El cambio climático añade una nueva capa de complejidad, alterando la distribución de las especies, su fenología y la idoneidad de sus hábitats. El aprendizaje adaptativo implica actualizar los objetivos, perfeccionar los enfoques de restauración y ajustar las alianzas en respuesta a nuevos descubrimientos científicos y resultados sobre el terreno. La verificación y garantía independientes por parte de terceros refuerzan la credibilidad, asegurando que las afirmaciones sobre biodiversidad sean sólidas y creíbles. Por último, comunicar eficazmente el progreso neto positivo en materia de biodiversidad a clientes y partes interesadas requiere una narrativa clara que vincule los resultados ecológicos con la experiencia de los pasajeros y los beneficios para la comunidad local.

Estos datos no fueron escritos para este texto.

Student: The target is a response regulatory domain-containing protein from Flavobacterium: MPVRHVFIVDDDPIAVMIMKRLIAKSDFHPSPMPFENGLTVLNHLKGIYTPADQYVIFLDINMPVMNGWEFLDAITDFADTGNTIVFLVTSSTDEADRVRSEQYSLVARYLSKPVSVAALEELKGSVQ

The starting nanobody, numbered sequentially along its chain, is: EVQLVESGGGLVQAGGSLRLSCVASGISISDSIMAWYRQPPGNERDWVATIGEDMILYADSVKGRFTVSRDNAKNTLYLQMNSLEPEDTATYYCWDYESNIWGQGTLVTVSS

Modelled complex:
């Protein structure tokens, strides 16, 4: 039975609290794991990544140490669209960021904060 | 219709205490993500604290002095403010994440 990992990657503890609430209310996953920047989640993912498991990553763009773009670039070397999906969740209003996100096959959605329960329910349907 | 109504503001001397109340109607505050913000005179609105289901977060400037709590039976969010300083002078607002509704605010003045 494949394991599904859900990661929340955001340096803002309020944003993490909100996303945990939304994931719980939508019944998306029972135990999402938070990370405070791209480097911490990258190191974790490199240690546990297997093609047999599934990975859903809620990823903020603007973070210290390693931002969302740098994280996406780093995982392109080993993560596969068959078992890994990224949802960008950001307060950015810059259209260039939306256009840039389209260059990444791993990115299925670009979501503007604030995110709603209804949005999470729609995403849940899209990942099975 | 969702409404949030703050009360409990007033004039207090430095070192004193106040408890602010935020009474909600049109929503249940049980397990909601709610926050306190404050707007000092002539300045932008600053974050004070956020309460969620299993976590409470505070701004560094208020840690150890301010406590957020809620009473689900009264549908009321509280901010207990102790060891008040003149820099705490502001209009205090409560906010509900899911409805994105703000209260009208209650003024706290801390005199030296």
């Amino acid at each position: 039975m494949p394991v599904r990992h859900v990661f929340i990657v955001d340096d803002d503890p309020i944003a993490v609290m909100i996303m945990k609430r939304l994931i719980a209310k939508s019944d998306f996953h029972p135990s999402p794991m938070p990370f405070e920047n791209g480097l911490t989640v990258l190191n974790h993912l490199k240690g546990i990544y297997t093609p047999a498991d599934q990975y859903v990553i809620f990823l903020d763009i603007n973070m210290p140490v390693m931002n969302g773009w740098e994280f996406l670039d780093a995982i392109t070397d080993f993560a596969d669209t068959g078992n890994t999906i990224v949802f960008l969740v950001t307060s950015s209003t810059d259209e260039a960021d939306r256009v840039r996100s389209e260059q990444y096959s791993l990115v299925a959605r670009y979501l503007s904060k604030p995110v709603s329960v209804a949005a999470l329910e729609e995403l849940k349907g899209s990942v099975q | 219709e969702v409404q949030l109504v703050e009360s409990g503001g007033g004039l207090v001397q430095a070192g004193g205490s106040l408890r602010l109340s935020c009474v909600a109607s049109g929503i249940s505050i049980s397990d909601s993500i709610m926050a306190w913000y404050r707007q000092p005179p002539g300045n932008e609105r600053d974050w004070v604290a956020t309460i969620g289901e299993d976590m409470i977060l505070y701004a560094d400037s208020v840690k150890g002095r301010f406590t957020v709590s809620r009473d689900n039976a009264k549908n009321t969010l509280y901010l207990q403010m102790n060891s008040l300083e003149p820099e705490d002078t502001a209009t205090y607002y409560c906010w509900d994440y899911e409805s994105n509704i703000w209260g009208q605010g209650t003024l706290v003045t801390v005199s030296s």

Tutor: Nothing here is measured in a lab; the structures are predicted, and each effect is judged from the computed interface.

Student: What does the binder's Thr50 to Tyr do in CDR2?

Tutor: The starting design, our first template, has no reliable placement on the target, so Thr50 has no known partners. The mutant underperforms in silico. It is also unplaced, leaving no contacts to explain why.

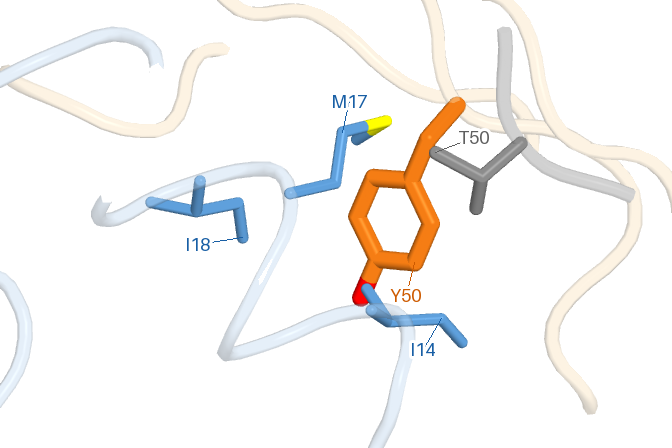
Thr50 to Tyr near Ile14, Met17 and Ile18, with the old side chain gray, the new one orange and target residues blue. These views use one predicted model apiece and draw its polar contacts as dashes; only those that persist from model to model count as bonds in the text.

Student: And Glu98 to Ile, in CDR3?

Lecciones de ejemplos destacados
En el sector aéreo, varias aerolíneas destacan por sus ambiciosos y transparentes compromisos con la biodiversidad y su impacto positivo neto. Los ejemplos más ilustrativos comparten un patrón fundamental: integran la biodiversidad en su estrategia, establecen indicadores fiables, fomentan alianzas diversas y demuestran beneficios ecológicos tangibles mediante resultados verificables. Entre las lecciones clave se incluyen el valor de alinear las acciones de biodiversidad con el contexto local y las especies prioritarias, la importancia de diseñar conjuntamente las actividades de restauración con las comunidades y la eficacia de integrar las consideraciones de biodiversidad en las adquisiciones, la gestión de activos y la planificación de rutas. Otro tema recurrente es la importancia de la transparencia en la información, que comunica tanto los éxitos como los retos afrontados, lo que permite la transferencia de conocimientos y la mejora continua en todo el sector.
Conclusión
Las aerolíneas que adoptan compromisos de impacto positivo neto en la biodiversidad se desenvuelven en un entorno complejo, pero cada vez más esencial. Al integrar la biodiversidad en la gobernanza, las operaciones, la restauración, las alianzas, las prácticas de datos y la participación en políticas, las compañías aéreas van más allá del mero cumplimiento normativo y se encaminan hacia una mejora ecológica tangible. Los programas más eficaces son aquellos que combinan mediciones fiables, una participación comunitaria significativa y acciones de restauración escalables arraigadas en los ecosistemas locales. A medida que el sector de la aviación continúa evolucionando, los compromisos de impacto positivo neto en la biodiversidad desempeñarán un papel fundamental en la creación de ecosistemas resilientes, el sostenimiento de las economías del sector turístico y la satisfacción de las expectativas de un número creciente de partes interesadas que consideran la gestión de la biodiversidad como parte integral de una aviación responsable y sostenible.